Some call the bags too heavy. Well, the leather just is. It's heavy because there are no shortcuts. I've been carrying a metal briefcase, and that is just not an issue for me -- the straps/pads are excellent, and unlike thin nylon webbing, do not tend to collapse into the smallest possible area to cut through your neck. Loaded, I'm around 22lbs now.
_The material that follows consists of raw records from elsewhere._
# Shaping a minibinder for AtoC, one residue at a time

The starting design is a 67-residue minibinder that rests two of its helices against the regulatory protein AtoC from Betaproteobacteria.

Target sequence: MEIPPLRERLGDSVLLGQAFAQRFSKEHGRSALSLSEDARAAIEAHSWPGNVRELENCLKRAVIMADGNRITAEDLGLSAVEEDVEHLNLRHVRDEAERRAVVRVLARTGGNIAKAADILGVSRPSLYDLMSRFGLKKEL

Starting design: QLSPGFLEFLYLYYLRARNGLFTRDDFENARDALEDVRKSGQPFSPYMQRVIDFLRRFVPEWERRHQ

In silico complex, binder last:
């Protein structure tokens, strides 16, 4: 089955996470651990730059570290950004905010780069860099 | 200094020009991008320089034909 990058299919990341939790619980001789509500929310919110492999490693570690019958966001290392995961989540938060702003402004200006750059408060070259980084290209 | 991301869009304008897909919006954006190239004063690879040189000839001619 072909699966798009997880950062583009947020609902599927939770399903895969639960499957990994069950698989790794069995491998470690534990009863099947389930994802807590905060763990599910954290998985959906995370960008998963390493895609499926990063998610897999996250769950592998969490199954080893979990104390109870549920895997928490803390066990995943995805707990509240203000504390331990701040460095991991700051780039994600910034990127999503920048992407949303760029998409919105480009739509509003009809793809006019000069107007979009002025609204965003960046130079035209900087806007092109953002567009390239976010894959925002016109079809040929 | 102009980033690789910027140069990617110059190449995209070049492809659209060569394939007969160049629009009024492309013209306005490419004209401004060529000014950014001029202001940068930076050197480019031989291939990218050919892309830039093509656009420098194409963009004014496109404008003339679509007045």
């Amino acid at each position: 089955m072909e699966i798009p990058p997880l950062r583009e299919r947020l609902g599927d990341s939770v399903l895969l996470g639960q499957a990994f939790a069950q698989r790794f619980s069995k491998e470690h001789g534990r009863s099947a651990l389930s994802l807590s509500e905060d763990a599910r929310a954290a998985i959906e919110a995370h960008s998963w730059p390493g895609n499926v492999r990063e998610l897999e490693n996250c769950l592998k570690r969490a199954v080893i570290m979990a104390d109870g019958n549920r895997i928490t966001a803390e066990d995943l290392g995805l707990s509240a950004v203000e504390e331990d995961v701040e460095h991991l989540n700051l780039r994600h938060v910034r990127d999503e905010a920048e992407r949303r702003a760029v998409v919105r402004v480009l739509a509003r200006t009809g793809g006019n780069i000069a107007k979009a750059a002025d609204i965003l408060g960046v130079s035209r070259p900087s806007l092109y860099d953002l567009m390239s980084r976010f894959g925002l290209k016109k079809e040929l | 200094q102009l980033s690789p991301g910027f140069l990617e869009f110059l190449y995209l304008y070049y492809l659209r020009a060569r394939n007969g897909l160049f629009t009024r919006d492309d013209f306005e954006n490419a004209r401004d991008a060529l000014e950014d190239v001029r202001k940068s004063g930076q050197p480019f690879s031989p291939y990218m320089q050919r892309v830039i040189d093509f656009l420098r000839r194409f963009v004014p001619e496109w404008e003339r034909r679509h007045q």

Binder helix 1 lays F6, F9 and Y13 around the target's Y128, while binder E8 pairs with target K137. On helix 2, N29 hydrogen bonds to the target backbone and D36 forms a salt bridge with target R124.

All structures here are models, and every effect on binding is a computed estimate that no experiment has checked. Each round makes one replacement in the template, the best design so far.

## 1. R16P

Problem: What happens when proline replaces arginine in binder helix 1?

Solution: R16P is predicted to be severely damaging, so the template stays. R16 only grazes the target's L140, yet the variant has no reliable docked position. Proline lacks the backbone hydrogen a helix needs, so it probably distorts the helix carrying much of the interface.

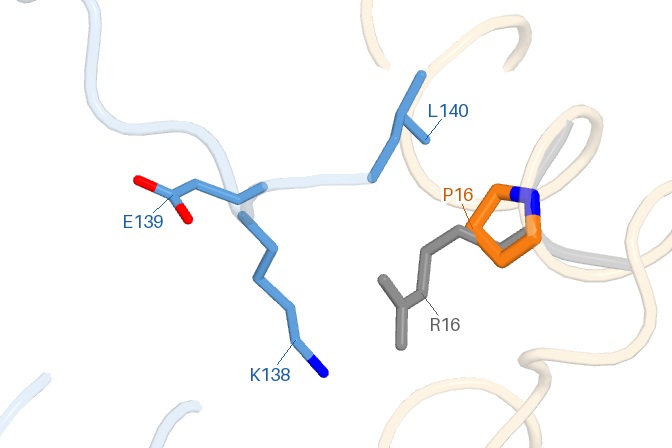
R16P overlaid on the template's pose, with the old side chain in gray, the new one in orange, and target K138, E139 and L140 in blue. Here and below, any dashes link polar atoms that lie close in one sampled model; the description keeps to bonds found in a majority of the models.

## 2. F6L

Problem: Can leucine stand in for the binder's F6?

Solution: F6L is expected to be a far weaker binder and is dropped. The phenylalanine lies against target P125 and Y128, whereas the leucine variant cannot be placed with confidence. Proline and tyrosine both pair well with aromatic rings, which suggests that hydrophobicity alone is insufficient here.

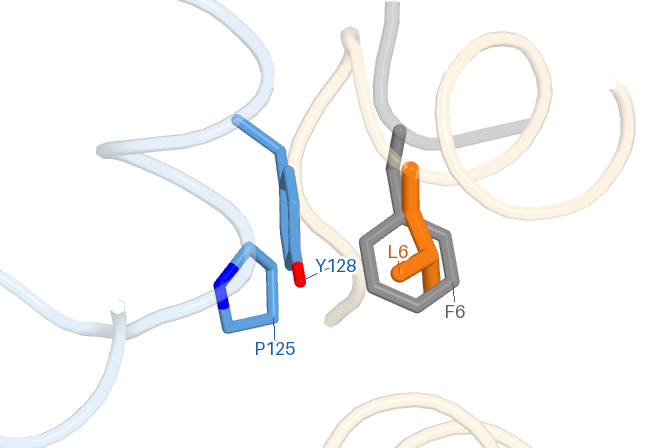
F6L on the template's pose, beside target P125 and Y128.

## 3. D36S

* Conclusion: This is the raw denim of bags. It is made very, very, very well but is not an Anderson and Sheppard suit. It has, as I once described myself, "a white collar, but blue hands." They would understand the notion of wabi-sabi. You buy it and make it yours as age and life scars it and you -- after a week of hard use you can see mine is already picked up some 'patina.' But it's honest and that appeals to me, as does this company's ethic. The bags are made in Mexico by people they claim who have "never made as much money before in their lives" which I'm sure is not U.S. standards but I believe from all my interaction with Saddleback that they treat their people much better than comparative firms. After I ordered this bag (I bought a second on eBay as I thought it would be too big for my needs, nope), I was informed that 10% of my total was being donated to charity -- this stands in contrast to the max profit at any cost model that much of the Western world has adopted and I applaud that sense of humanity. It is something I look for in all of my purchases.
So yeah, I love the bag. It is going to replace my trusty Zero day to day. When I break out the Kilgour suit for a big meeting, the Zero will still go with me, but for everything else it's the Saddleback for me.